In a given case, if suspension is-what is intended for a period of time before it is lifted, then that is the punishment which should be accorded in the first place. We should not totally discard the permanent disbarment provided by the present rule in *367appropriate cases.5 The ordinary disbarment where there can be reinstatement without the provision of “permanent” is still available and can be applied if it is not to be permanent.6
The high standards of The Bar should not be diminished. I would not retreat one step from those virtues and firm standards maintained by the stalwarts of our profession over the years in our march toward justice. To do so is to violate the trust which they have passed on to us.
I dissent.
. Colossians 1:14; Ephesians 1:7; Romans 2:7.

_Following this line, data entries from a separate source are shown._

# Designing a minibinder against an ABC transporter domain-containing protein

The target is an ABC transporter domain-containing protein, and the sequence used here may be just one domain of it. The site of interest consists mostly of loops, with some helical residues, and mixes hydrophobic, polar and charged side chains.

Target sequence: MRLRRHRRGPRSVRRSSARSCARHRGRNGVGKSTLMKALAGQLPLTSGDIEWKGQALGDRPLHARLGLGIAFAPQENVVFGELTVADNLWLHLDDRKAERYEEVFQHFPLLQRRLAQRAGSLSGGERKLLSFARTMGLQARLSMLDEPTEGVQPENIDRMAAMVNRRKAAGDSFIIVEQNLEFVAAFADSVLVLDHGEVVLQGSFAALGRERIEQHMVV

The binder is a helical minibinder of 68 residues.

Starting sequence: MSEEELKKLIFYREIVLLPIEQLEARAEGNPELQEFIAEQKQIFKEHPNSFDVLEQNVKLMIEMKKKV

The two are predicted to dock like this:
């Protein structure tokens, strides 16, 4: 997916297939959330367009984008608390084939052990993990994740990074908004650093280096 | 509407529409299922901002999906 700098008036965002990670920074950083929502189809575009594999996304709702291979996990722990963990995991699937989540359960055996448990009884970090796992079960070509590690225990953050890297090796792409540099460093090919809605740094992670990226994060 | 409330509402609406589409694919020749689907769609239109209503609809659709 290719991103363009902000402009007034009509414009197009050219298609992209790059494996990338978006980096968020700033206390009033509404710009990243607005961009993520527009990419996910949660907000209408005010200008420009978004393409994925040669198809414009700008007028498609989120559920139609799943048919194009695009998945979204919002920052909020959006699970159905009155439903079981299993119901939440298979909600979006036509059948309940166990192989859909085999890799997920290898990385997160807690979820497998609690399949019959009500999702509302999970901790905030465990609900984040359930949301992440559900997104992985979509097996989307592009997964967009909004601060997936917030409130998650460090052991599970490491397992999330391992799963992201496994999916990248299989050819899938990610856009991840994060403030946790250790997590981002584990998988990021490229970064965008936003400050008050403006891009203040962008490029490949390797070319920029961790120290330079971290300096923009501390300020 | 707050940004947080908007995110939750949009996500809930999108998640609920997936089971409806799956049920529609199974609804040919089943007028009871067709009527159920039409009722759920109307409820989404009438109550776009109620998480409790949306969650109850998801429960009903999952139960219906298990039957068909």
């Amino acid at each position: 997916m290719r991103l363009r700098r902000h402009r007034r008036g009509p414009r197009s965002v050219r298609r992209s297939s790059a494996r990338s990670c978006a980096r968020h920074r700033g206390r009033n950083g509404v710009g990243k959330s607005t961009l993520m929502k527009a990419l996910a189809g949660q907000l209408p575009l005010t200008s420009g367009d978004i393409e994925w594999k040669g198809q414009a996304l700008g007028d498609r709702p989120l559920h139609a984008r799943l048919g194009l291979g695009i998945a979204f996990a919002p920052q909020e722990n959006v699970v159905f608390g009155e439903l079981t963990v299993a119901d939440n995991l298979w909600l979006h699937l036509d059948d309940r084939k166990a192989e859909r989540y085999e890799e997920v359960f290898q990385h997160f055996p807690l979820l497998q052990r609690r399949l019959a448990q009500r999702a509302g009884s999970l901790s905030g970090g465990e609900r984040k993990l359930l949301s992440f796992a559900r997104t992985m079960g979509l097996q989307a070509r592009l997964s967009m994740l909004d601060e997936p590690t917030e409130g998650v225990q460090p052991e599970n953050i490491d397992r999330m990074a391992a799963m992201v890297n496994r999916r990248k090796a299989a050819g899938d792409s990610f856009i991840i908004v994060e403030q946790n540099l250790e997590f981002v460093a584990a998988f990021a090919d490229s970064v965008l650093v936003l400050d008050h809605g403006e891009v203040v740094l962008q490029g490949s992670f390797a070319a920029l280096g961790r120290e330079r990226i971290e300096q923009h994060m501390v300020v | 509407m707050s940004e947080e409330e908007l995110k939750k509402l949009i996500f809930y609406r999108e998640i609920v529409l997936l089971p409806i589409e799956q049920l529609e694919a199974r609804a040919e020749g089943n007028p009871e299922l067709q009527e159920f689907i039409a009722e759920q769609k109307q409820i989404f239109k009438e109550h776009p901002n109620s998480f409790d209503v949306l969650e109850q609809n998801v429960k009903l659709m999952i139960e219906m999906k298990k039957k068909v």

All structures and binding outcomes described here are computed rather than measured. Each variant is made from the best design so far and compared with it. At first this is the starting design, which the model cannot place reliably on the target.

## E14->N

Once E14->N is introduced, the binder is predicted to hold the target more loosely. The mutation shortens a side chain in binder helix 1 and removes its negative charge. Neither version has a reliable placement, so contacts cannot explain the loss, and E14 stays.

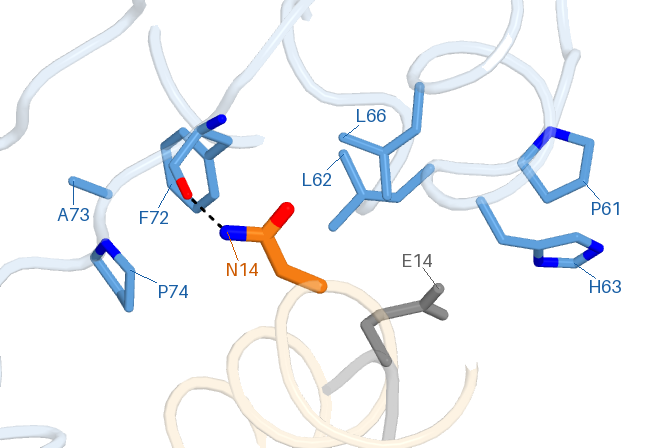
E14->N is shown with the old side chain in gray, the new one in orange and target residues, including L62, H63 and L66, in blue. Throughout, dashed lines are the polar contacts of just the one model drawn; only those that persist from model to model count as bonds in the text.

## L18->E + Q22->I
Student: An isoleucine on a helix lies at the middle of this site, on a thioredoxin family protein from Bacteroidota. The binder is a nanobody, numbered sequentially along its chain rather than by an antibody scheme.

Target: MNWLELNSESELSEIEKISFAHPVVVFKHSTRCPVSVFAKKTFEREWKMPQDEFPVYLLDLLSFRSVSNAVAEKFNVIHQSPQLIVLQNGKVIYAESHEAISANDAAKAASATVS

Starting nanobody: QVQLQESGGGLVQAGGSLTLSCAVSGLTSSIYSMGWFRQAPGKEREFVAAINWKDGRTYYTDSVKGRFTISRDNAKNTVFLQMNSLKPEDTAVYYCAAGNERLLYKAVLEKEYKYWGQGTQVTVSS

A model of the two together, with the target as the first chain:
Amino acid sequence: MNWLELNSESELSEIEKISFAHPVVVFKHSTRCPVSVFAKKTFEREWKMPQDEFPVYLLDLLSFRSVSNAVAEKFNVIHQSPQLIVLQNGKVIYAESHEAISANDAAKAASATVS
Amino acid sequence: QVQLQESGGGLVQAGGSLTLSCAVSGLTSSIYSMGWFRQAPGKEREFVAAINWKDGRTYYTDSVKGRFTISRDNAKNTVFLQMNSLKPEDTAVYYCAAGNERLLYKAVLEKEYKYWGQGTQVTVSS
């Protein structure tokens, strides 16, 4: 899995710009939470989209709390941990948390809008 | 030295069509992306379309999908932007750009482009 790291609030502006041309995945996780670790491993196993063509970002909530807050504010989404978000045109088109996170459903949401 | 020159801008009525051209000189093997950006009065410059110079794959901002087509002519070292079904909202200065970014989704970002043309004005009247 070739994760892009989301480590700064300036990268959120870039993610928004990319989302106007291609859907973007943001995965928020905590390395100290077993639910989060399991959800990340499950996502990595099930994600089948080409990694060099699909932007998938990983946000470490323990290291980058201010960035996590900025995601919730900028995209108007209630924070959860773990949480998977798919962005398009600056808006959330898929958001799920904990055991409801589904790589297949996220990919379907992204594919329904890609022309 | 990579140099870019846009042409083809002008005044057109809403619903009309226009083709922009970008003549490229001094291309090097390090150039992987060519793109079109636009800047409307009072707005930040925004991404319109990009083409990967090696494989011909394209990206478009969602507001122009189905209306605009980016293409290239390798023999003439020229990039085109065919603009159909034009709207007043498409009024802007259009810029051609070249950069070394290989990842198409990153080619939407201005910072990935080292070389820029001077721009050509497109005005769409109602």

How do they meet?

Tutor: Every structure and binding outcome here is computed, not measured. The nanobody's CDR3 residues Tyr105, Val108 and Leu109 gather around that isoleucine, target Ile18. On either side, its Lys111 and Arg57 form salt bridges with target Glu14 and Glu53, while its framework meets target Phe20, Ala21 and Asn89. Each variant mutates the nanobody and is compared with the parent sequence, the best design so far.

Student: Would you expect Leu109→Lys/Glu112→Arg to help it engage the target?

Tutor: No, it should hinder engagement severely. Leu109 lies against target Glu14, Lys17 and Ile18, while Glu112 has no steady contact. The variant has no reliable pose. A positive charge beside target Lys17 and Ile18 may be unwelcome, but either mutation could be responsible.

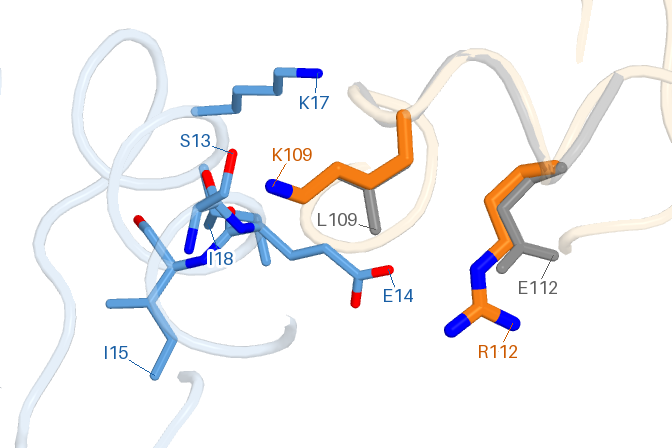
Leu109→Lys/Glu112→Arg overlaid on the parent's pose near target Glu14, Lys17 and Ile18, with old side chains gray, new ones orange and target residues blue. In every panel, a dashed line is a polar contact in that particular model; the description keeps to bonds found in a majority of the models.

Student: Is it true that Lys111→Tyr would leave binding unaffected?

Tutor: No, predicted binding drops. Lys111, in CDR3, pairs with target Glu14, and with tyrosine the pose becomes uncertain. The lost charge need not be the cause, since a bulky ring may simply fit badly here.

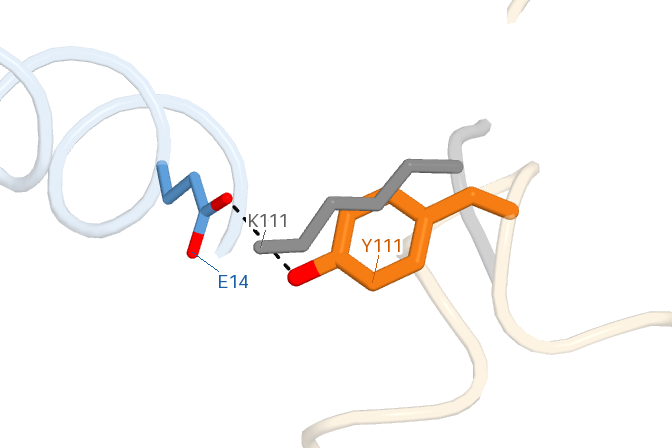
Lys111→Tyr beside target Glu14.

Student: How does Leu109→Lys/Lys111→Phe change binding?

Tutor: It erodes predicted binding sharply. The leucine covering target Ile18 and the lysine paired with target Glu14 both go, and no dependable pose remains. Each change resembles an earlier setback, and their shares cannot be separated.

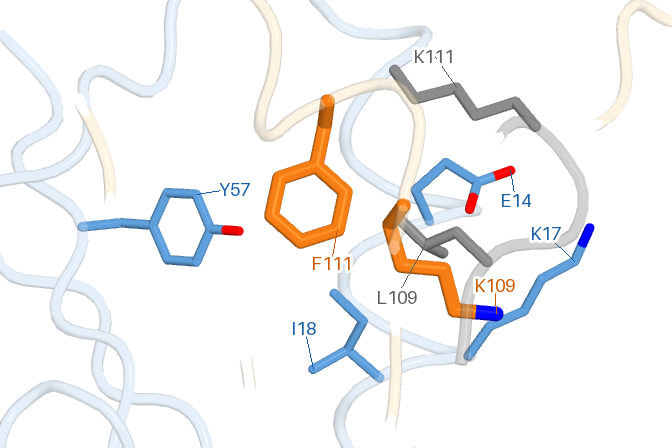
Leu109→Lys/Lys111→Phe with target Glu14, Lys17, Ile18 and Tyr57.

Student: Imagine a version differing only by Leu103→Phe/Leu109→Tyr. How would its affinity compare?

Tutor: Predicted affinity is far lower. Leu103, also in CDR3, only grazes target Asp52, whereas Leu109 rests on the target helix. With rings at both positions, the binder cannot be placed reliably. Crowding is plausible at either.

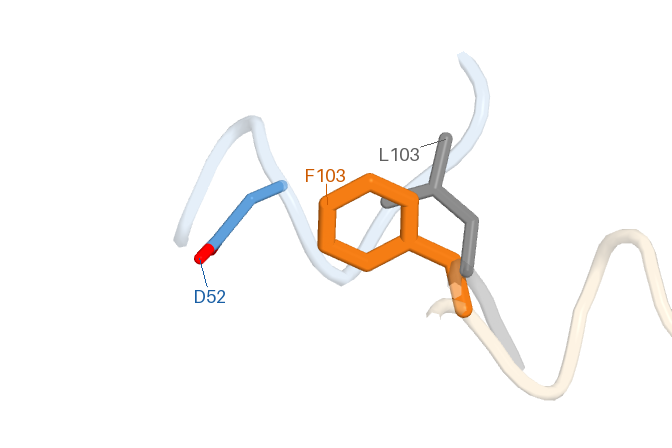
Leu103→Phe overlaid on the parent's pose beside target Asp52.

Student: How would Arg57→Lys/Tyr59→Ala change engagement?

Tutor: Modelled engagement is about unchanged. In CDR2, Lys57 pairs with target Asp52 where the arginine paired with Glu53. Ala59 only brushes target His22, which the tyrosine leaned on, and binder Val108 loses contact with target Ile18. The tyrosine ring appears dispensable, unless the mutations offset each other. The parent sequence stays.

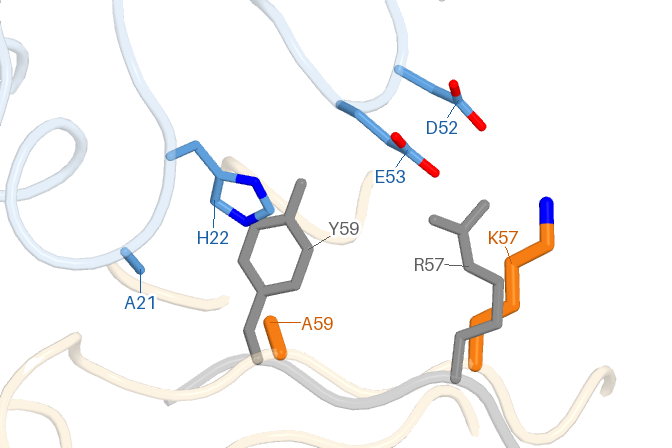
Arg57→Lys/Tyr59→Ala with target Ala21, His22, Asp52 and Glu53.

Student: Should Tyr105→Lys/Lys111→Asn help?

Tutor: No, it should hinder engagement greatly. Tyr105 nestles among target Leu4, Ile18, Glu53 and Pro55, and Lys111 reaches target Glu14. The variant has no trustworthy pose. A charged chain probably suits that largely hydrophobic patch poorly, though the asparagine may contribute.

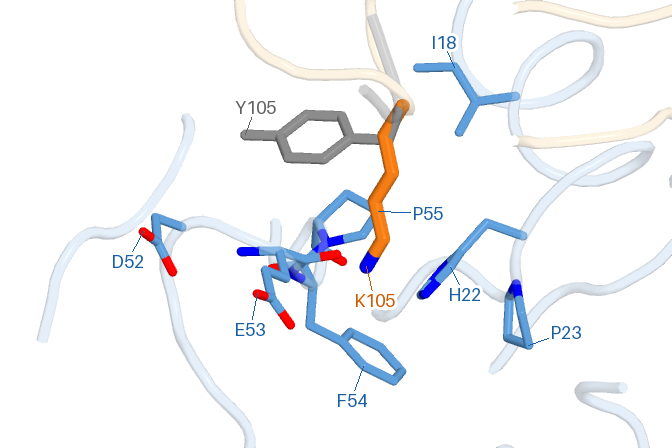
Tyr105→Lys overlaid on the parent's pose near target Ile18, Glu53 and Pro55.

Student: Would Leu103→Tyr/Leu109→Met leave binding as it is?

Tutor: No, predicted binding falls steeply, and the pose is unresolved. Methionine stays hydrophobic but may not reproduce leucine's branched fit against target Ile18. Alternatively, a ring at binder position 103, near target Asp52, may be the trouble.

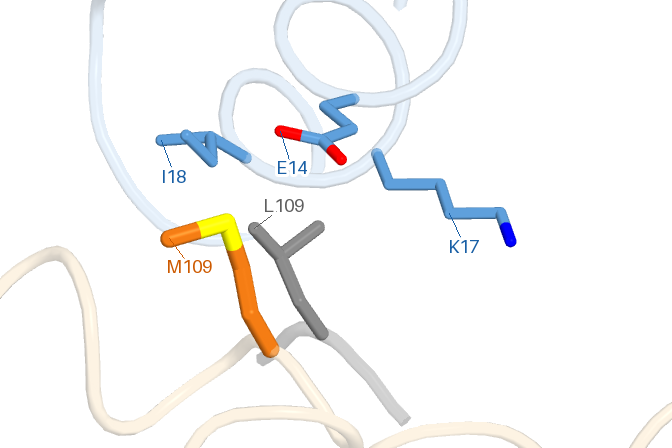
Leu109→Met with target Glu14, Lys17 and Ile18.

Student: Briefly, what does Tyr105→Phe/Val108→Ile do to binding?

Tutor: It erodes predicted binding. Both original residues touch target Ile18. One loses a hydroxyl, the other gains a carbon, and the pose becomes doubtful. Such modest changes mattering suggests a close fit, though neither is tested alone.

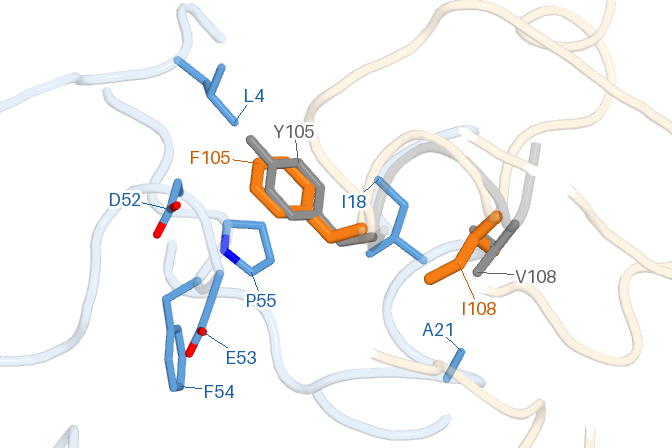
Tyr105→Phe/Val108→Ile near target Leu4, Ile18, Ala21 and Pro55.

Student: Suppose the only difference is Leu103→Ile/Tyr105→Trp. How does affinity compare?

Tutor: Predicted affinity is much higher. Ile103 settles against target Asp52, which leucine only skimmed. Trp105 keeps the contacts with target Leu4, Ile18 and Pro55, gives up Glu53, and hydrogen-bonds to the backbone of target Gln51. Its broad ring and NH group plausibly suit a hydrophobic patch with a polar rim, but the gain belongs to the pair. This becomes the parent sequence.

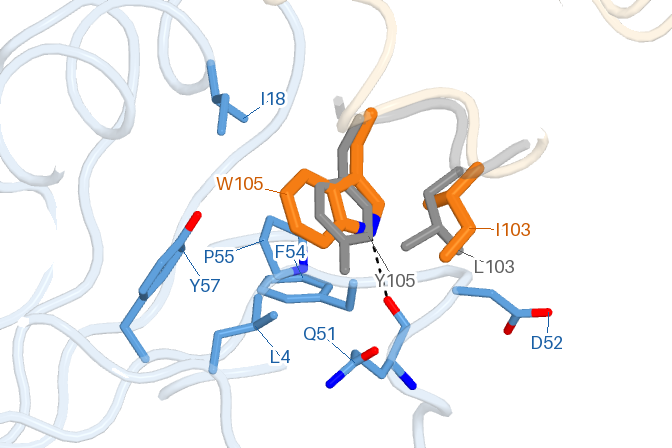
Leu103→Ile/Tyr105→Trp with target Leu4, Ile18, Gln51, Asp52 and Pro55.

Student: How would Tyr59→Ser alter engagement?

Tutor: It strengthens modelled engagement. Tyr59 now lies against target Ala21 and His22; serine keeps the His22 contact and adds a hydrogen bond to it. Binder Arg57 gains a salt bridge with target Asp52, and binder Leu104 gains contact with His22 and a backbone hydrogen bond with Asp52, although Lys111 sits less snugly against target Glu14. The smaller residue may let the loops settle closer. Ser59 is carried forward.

. Psalms 49:7 — “None of them can by any means redeem his brother, nor give to God a ransom for him
. The Florida Bar v. Carlson, 183 So.2d 541 (Fla.1966).
The principle is also recognized in The Florida Bar v. Penny, 164 So.2d 5 (Fla.1964).
Permanency has likewise been recognized upon “resignation without leave for reinstatement” in In re Joel, 160 So.2d 110 (Fla.1964); The Florida Bar v. Ashmann, 167 So.2d 864 (Fla.1964); In re Grant, 139 So.2d 405 (Fla.1962); and In re Talbott, 172 So.2d 579 (Fla.1965).
. Effective 12-1-72 under New Integration Rule 11:10(4), a “disbarred” attorney must be “recycled” and meet requirements of new admissions to the Bar, including the Bar Examination. In Matter of The Florida Bar, 262 So.2d 857 (Fla.1972).
. Integration Rule 11.11.
. See Henry S. Drinker, Legal Ethics, p. 49; University of Florida Law Review, Vol. 7, p. 403 (1954).